• [EXERCISE BRIEF]
Select every line below containing the word "bond".

.....

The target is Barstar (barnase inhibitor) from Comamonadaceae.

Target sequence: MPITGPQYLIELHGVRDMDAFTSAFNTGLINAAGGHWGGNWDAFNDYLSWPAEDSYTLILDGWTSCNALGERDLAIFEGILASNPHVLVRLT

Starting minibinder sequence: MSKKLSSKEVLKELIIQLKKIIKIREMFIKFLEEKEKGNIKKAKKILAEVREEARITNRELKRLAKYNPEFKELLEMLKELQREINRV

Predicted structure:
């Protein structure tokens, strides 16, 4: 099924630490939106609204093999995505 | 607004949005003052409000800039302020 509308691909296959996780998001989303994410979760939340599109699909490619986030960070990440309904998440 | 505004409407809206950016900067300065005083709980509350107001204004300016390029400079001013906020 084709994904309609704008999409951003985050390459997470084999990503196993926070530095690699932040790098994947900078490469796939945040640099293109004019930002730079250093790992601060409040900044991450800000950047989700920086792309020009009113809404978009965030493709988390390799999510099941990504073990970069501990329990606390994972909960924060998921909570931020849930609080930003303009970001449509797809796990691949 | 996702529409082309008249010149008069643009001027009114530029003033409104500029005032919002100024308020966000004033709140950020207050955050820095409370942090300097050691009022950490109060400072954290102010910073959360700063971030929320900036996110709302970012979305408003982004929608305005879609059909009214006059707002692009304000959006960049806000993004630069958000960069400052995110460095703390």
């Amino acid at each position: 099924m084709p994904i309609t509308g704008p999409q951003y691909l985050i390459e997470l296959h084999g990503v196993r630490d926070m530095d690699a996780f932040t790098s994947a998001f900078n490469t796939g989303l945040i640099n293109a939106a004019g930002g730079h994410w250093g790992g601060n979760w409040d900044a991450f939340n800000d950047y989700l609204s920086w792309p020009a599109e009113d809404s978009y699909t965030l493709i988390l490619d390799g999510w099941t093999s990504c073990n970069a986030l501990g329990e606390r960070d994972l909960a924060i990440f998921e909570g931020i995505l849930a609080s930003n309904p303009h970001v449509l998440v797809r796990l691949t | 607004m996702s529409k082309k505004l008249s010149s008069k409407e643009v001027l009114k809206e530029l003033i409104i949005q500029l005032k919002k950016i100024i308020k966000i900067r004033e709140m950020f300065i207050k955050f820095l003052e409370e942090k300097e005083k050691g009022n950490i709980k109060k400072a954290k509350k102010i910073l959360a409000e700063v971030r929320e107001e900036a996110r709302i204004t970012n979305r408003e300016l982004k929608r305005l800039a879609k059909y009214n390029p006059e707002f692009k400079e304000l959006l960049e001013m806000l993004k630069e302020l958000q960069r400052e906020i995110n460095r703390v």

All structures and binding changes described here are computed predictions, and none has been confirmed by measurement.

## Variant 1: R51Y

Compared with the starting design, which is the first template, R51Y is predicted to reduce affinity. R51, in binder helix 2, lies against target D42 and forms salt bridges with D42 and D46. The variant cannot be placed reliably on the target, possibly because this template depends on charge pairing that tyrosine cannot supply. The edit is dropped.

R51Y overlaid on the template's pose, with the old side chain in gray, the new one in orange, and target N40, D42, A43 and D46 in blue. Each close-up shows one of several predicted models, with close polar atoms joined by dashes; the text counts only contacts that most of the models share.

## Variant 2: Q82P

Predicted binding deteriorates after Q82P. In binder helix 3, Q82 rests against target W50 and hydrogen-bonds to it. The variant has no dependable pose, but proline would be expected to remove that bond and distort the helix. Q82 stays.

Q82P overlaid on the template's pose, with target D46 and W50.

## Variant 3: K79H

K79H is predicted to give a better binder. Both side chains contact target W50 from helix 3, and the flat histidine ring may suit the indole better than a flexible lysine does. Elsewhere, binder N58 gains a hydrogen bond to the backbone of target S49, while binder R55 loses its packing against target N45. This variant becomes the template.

.....

• [OUTPUT OF THE TASK]
Predicted binding deteriorates after Q82P. In binder helix 3, Q82 rests against target W50 and hydrogen-bonds to it. The variant has no dependable pose, but proline would be expected to remove that bond and distort the helix. Q82 stays.
K79H is predicted to give a better binder. Both side chains contact target W50 from helix 3, and the flat histidine ring may suit the indole better than a flexible lysine does. Elsewhere, binder N58 gains a hydrogen bond to the backbone of target S49, while binder R55 loses its packing against target N45. This variant becomes the template.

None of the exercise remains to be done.